Wahre Paul McCartney Fans wissen wahrscheinlich schon längst, welche Alben des Ex-Beatle später einmal die Kronjuwelen seines umfangreichen Gesamtwerks sein werden: „Flaming Pie“ und „Chaos And Creation In The Backyard“, vielleicht auch „Memory Amost Full. Ganz sicher jedoch sein achtes schönes Solo-Album „Flowers In The Dirt“, das 1989 in intensiver Zusammenarbeit mit dem britischen Musiker Elvis Costello entstand. Immerhin an einem guten Drittel der Songs war Costello hier als Ko-Autor beteiligt: „My Brave Face“, „You Want Her Too“, „Don’t Be Careless Love“ und „That Day Is Done“ sind Stücke, die auch aus seiner Feder stammten. Vergangenen Freitag wurde „Flowers in the Dirt“ neu gemastert und in verschiedenen Formaten wieder veröffentlicht. Die zwei Audio-CDs umfassende Standard-Edition, die dem DER KULTUR BLOG zur Besprechung vorlag, enthält neben dem neu abgemischten Originalalbum auch neun Demos bislang unveröffentlichter Aufnahmen, die McCartney und Costello gemeinsam geschrieben und eingespielt haben.
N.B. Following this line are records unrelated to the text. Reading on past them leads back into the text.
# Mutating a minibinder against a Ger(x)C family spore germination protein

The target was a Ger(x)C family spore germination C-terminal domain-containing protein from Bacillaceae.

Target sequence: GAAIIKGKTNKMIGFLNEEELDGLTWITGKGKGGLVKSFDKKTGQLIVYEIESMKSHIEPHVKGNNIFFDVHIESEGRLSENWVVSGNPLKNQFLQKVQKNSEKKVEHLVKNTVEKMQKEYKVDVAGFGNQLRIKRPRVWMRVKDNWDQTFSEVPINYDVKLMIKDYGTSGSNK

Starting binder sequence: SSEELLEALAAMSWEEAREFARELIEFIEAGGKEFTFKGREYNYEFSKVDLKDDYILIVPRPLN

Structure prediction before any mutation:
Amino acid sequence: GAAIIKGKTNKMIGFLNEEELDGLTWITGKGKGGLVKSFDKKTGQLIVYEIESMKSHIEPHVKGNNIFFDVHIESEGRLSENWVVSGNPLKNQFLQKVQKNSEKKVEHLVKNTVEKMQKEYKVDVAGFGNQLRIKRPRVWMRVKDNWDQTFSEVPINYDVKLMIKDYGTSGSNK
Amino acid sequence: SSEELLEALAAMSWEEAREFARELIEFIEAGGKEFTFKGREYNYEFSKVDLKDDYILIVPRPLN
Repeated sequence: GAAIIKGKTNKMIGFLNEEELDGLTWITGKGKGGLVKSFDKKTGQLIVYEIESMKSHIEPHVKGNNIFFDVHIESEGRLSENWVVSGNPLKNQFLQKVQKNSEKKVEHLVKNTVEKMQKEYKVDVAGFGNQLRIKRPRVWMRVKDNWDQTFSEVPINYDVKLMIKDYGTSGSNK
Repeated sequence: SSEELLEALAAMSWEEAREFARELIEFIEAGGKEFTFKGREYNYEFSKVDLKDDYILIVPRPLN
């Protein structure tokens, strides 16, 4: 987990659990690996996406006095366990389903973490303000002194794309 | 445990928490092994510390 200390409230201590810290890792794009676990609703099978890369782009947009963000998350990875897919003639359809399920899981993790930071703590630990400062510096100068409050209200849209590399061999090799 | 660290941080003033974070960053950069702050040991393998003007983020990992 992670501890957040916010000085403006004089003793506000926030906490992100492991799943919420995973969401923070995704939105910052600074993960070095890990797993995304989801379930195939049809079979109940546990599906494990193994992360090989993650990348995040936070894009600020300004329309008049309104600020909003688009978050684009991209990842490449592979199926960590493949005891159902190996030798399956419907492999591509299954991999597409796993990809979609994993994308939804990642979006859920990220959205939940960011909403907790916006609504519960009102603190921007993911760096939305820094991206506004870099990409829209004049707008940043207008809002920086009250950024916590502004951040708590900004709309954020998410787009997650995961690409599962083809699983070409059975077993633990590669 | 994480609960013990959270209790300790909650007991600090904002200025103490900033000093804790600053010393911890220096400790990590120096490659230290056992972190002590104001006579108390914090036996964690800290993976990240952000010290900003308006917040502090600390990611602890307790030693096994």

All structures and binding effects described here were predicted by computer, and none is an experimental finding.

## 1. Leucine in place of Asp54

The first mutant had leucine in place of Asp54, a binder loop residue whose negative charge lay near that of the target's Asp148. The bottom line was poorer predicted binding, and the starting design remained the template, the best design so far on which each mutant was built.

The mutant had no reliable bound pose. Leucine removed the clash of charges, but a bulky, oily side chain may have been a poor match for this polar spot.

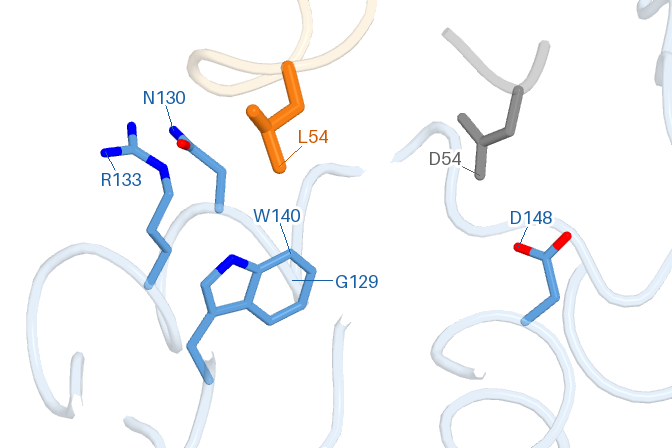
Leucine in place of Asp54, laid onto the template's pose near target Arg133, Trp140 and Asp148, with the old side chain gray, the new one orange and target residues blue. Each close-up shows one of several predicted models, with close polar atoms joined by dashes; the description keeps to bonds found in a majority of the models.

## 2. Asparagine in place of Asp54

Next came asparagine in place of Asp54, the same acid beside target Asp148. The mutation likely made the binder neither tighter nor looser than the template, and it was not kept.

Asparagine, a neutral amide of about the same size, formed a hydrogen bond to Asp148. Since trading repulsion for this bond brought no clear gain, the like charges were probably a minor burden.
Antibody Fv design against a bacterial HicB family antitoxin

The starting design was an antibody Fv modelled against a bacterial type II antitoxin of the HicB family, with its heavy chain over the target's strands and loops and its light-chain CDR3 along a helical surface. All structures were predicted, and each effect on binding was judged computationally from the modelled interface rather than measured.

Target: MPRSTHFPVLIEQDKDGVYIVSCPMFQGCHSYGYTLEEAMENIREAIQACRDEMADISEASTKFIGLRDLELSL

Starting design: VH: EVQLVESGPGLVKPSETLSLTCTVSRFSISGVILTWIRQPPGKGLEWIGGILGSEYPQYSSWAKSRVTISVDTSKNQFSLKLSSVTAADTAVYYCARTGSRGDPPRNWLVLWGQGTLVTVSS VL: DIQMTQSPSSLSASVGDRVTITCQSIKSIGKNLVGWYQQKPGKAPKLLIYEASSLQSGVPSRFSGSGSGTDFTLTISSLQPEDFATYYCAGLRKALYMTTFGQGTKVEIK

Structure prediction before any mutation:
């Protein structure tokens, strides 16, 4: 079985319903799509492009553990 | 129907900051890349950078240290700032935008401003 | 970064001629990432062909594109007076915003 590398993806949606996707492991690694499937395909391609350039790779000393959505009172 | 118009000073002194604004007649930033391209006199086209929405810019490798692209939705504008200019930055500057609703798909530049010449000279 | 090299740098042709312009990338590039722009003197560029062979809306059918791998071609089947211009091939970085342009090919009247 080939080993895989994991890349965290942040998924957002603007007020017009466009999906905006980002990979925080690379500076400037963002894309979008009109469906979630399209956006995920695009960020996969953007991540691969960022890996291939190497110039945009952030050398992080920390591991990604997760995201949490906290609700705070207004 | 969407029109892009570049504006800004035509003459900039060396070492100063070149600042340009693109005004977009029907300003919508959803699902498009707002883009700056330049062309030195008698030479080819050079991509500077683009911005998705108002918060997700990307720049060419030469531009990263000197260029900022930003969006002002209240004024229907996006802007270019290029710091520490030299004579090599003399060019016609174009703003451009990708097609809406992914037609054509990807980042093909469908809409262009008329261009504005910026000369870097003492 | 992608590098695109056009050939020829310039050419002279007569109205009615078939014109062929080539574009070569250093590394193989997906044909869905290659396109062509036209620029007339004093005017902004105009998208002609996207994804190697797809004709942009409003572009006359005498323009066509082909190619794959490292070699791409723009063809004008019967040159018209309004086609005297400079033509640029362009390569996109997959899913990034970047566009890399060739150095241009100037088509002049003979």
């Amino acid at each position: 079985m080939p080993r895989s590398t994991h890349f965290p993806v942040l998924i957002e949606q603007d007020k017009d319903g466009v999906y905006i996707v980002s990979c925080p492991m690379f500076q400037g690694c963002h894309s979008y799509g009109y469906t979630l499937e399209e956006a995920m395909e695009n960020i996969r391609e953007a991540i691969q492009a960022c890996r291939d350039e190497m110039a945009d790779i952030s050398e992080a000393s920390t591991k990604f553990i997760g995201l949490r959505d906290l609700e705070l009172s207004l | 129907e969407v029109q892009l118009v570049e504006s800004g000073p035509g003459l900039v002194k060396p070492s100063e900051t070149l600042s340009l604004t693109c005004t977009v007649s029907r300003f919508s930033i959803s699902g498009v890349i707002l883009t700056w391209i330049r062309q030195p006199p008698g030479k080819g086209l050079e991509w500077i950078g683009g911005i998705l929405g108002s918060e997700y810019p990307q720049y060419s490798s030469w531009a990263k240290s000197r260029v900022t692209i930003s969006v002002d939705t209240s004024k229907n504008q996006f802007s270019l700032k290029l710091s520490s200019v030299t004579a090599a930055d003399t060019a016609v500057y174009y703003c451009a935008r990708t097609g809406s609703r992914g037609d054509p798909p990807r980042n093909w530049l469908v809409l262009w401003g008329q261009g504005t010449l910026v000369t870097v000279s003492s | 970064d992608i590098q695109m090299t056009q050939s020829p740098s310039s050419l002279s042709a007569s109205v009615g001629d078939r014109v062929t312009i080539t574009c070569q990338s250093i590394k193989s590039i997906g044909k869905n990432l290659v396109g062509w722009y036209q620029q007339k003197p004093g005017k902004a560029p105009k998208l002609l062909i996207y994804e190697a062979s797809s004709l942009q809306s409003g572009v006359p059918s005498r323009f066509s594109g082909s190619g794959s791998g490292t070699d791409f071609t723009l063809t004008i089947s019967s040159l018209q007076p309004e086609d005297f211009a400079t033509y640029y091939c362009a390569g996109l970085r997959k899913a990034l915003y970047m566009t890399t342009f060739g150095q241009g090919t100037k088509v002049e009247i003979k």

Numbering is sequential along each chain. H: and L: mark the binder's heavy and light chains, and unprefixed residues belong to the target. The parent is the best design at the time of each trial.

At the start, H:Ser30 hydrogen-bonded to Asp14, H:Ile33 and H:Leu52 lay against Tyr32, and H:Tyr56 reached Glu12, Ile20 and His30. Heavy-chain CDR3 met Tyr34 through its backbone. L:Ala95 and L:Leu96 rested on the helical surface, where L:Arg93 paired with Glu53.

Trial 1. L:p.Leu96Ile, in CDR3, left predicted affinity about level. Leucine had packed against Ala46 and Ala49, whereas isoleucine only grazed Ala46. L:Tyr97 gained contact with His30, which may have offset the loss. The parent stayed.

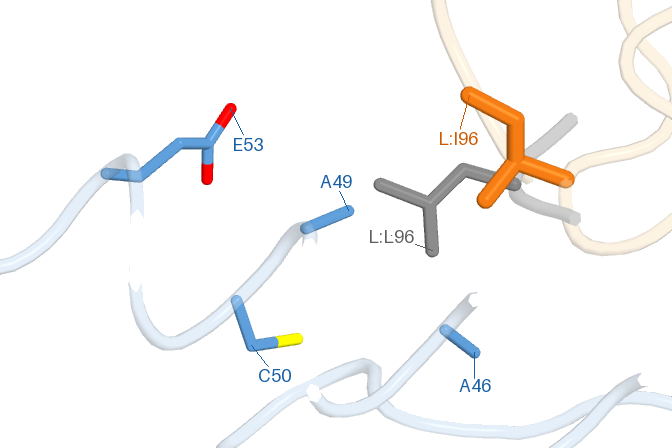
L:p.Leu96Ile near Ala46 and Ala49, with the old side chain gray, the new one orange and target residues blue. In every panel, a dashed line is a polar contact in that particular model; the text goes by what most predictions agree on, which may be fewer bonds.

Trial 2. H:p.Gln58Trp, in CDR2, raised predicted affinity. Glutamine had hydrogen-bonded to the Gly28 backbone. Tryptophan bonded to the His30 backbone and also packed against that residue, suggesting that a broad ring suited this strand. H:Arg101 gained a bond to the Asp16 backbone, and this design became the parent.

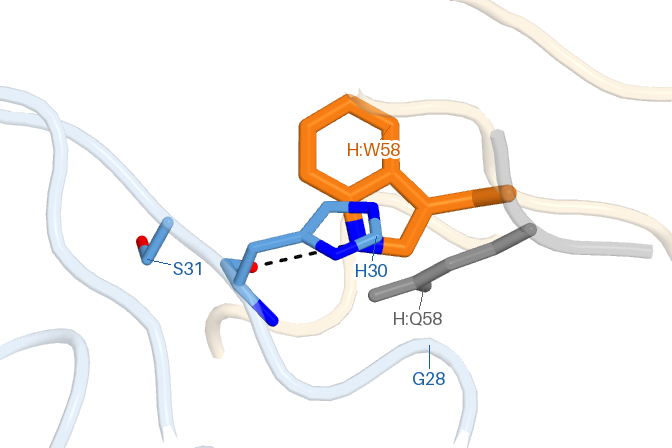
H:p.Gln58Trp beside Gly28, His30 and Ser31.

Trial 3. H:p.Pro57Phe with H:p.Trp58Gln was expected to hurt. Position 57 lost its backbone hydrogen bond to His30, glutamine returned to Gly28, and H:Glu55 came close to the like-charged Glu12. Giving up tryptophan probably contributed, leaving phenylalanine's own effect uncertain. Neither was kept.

Die Beatles dauerten nur sieben Jahre. McCartneys Solo-Karriere bewegt sich mittlerweile seit über 47 Jahren auf recht hohem Niveau. Seine ersten fünf Alben von „McCartney“ und „Ram“ bis hin zu „Band on the Run“ haben die Zeiten überdauert und gelten heute als Klassiker. Doch McCartney hat neben originellen und bedeutenden Alben wie den „Fireman“- CDs eben gelegentlich auch belanglosen Kitsch produziert wie z.B. „Silly Love Songs“. Vielleicht trat Costello deshalb genau zum richtigen Zeitpunkt in sein Leben. Zwar steckte der Ex-Beatle 1989 nicht gerade in einer finanziellen Krise, aber er hat wohl die drohende künstlerische Schmach gespürt, die zum Greifen nahe war. „Press To Play“, sein Album aus dem Jahre 1986, war nicht gerade ein Erfolg. George Harrison, der Jüngste der Fab Four, den McCartney zu den Beatles gebracht hatte, stach ihn 1987 mit „Cloud Nine“ aus, einem Album, das den Nr. 1 Hit „Got My Mind Set On You“ und den nicht ganz so erfolgreichen Titel „When We Was Fab“ enthielt –  eine liebevolle Verbeugung vor seiner Zeit als Beatle, die wunderbar zu der damals aufkommenden Nostalgiewelle anlässlich des 20jährigen Jubiläums des Meisterwerks der Beatles „Sgt. Pepper‘s Lonely Hearts Club Band“ passte.

McCartney und Costello

Die Zusammenarbeit McCartneys mit Costello erwies sich jedenfalls als sehr fruchtbar. Dessen Neigung zu hintersinnigen Wortspielen und Sarkasmus, die an den 1980 ermordeten John Lennon erinnert, mögen McCartney inspiriert haben. McCartneys Begabung wiederum, schöne eingängige Melodien zu schreiben, haben Costellos Kompositionen eine Leichtigkeit und Struktur gegeben, die dessen eigenen Songs oft vermissen lassen. Costello hat in diesem Team gewiss nicht den Part von Lennon gespielt, aber seine Ruppigkeit und Lässigkeit haben doch für das kompositorische Gegengewicht gesorgt, das McCartney damals offenbar brauchte und haben wollte.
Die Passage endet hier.